**Material supplied**.
Content starts

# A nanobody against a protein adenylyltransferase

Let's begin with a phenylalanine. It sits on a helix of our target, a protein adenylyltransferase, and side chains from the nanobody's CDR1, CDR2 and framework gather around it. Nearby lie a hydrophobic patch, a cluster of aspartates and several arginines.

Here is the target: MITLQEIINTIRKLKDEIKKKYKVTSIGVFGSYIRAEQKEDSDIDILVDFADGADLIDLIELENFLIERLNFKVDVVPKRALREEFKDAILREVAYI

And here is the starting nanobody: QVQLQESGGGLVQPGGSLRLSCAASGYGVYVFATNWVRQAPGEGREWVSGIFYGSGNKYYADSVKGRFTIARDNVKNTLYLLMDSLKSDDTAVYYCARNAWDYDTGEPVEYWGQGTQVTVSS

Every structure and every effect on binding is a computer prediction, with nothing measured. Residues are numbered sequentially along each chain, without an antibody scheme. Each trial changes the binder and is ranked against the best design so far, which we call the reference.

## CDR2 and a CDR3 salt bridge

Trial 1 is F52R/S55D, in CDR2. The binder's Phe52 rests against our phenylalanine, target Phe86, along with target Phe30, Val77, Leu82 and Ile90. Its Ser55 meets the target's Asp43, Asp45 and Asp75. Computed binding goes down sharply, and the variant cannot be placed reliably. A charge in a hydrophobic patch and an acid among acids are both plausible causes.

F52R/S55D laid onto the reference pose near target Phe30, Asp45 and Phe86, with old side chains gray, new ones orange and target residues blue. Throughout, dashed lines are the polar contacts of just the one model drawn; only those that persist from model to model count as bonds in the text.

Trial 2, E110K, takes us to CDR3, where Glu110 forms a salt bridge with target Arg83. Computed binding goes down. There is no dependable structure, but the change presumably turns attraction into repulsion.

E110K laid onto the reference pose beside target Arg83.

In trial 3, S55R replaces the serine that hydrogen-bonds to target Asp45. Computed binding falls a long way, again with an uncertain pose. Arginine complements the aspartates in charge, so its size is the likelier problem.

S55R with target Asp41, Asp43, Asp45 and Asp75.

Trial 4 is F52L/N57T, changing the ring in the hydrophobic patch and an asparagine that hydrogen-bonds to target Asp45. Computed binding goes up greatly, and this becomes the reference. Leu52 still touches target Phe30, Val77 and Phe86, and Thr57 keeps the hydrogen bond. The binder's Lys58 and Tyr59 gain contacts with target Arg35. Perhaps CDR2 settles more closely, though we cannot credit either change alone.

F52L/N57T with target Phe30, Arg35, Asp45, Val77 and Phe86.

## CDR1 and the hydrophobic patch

Content ends
Content starts

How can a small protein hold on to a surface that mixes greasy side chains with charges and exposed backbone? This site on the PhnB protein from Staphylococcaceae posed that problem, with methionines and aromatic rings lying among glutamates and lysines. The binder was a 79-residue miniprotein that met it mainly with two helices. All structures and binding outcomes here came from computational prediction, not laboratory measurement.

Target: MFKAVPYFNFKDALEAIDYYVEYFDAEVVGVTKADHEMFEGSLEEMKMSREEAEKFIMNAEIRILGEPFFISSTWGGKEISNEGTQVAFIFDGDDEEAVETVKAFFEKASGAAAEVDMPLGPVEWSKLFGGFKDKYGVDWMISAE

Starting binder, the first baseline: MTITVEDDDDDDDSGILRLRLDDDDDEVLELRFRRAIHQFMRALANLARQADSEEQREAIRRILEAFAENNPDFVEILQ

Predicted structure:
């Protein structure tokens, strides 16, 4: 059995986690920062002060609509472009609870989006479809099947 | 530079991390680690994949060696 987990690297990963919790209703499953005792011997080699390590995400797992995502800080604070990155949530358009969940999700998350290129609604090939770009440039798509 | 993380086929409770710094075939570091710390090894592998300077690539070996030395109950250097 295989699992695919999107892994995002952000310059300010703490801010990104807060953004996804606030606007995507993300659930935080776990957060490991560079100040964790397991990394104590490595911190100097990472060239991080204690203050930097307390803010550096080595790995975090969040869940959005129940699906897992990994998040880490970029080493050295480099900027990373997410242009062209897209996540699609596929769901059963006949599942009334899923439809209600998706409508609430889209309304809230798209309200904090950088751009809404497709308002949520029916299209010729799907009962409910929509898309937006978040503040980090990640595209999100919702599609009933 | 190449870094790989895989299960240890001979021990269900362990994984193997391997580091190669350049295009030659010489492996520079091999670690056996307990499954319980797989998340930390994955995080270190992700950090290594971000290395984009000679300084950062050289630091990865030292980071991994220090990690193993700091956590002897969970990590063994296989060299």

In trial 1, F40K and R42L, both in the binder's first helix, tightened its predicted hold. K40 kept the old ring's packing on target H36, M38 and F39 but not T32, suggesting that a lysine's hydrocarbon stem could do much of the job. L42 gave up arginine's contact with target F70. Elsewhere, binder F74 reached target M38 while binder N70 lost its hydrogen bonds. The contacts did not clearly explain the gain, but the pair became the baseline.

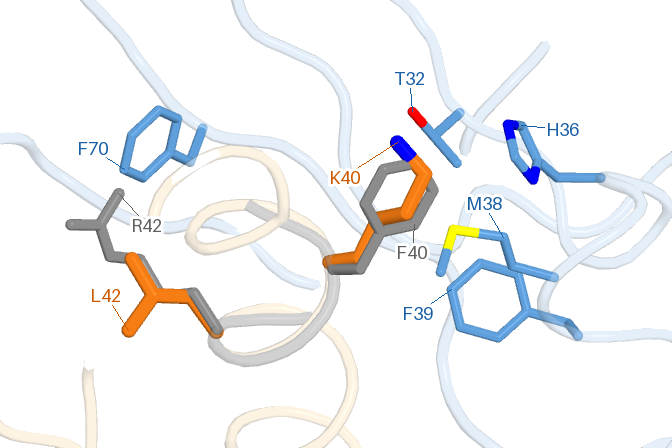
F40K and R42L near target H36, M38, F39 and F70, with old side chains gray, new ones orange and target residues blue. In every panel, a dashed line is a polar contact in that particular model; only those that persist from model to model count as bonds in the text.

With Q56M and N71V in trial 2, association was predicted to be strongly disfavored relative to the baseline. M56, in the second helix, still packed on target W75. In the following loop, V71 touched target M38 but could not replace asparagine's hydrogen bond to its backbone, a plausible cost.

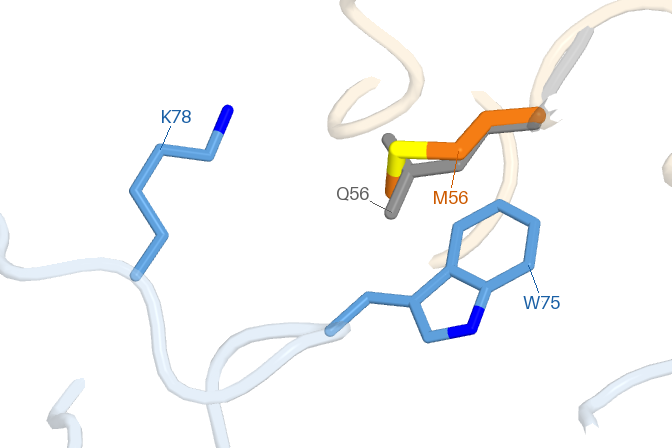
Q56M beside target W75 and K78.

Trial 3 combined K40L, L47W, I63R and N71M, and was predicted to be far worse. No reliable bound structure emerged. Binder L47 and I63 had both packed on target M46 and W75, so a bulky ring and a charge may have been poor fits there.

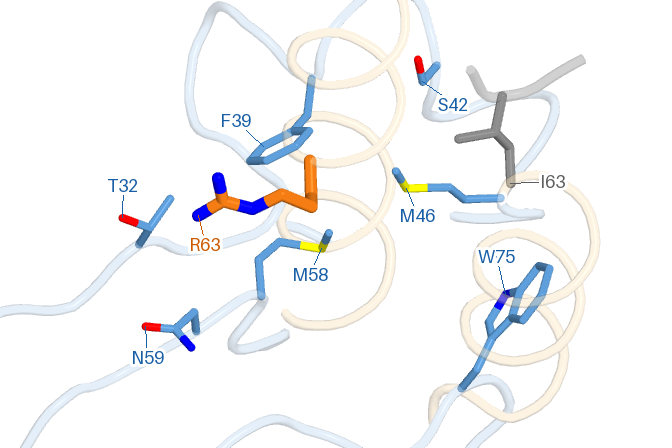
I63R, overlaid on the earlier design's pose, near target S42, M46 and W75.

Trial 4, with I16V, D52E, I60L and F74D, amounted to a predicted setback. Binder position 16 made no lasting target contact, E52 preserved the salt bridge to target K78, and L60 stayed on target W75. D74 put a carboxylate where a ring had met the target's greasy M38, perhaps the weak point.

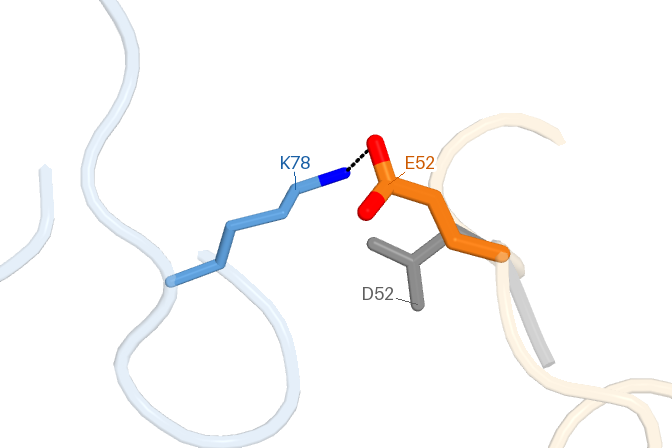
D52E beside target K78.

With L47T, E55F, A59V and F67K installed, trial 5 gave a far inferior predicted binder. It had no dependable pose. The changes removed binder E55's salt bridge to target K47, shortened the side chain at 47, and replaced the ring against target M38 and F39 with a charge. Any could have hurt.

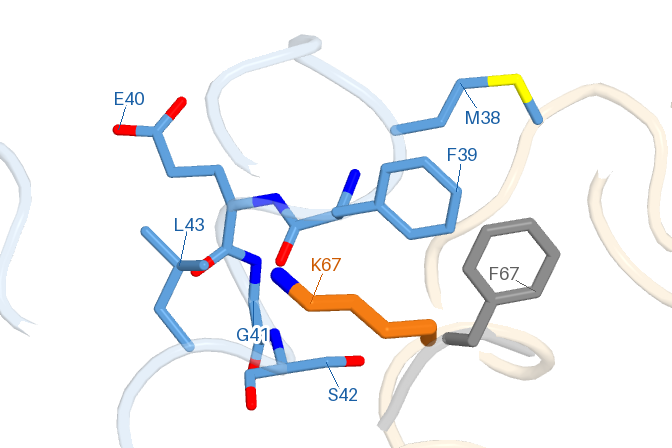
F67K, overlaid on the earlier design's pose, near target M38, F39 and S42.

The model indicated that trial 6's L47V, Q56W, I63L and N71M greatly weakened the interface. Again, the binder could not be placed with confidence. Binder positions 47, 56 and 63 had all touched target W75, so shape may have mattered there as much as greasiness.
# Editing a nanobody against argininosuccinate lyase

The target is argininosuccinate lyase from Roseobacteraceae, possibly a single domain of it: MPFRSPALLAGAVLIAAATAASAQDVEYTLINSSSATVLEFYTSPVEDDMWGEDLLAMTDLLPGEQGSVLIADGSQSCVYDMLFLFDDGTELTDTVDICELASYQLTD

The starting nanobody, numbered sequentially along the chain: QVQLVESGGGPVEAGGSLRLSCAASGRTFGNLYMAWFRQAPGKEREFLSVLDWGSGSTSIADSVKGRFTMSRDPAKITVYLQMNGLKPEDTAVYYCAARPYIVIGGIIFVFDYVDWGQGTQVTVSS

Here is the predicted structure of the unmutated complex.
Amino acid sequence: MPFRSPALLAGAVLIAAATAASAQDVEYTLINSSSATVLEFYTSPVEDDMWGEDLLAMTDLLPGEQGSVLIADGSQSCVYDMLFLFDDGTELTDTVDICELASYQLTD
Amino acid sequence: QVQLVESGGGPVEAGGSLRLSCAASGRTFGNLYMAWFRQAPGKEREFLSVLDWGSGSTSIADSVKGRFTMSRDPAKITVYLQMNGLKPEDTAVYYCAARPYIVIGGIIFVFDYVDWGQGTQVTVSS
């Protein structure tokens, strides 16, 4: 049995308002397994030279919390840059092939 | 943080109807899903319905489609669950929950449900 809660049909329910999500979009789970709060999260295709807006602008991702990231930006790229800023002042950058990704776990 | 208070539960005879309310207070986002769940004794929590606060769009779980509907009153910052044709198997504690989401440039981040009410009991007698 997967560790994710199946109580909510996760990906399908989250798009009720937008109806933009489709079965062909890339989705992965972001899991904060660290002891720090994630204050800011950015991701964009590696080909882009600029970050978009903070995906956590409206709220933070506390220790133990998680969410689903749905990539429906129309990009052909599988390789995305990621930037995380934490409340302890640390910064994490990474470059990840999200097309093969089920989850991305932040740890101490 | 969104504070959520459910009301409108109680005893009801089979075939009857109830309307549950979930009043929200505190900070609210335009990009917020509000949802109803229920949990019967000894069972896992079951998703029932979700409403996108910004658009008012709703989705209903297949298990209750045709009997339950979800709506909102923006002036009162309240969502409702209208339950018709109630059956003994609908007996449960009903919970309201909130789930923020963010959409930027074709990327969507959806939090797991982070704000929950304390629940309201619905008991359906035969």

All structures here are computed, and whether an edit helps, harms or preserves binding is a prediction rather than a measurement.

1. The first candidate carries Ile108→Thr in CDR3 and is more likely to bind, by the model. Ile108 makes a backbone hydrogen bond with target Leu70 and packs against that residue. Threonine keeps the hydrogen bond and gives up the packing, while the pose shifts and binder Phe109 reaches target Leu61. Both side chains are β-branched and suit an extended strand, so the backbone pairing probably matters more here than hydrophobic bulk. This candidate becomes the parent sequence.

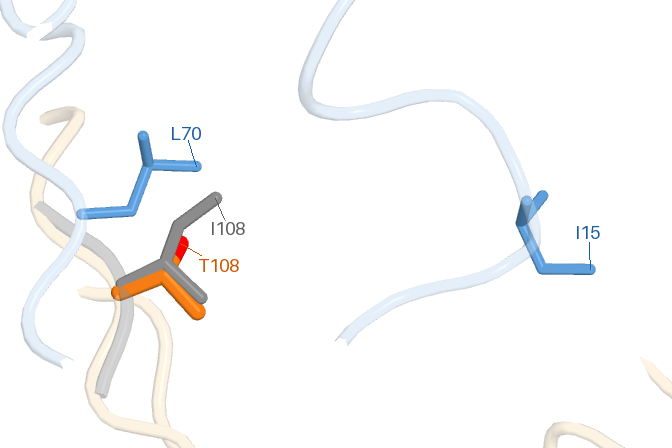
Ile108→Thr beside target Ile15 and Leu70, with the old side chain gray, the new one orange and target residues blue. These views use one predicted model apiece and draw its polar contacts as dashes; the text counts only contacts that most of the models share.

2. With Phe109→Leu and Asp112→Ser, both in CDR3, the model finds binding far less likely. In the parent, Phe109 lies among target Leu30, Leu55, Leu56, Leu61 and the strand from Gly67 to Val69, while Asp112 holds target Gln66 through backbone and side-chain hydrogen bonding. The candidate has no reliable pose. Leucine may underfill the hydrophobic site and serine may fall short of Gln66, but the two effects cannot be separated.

Content ends

**Work instructions**. Start with the line above that contains "## CDR2 and a CDR3 salt bridge" and end with the line that contains "## CDR1 and the hydrophobic patch". Write out those lines exactly, and only those.

**Answer for the task**.
## CDR2 and a CDR3 salt bridge

Trial 1 is F52R/S55D, in CDR2. The binder's Phe52 rests against our phenylalanine, target Phe86, along with target Phe30, Val77, Leu82 and Ile90. Its Ser55 meets the target's Asp43, Asp45 and Asp75. Computed binding goes down sharply, and the variant cannot be placed reliably. A charge in a hydrophobic patch and an acid among acids are both plausible causes.

F52R/S55D laid onto the reference pose near target Phe30, Asp45 and Phe86, with old side chains gray, new ones orange and target residues blue. Throughout, dashed lines are the polar contacts of just the one model drawn; only those that persist from model to model count as bonds in the text.

Trial 2, E110K, takes us to CDR3, where Glu110 forms a salt bridge with target Arg83. Computed binding goes down. There is no dependable structure, but the change presumably turns attraction into repulsion.

E110K laid onto the reference pose beside target Arg83.

In trial 3, S55R replaces the serine that hydrogen-bonds to target Asp45. Computed binding falls a long way, again with an uncertain pose. Arginine complements the aspartates in charge, so its size is the likelier problem.

S55R with target Asp41, Asp43, Asp45 and Asp75.

Trial 4 is F52L/N57T, changing the ring in the hydrophobic patch and an asparagine that hydrogen-bonds to target Asp45. Computed binding goes up greatly, and this becomes the reference. Leu52 still touches target Phe30, Val77 and Phe86, and Thr57 keeps the hydrogen bond. The binder's Lys58 and Tyr59 gain contacts with target Arg35. Perhaps CDR2 settles more closely, though we cannot credit either change alone.

F52L/N57T with target Phe30, Arg35, Asp45, Val77 and Phe86.

## CDR1 and the hydrophobic patch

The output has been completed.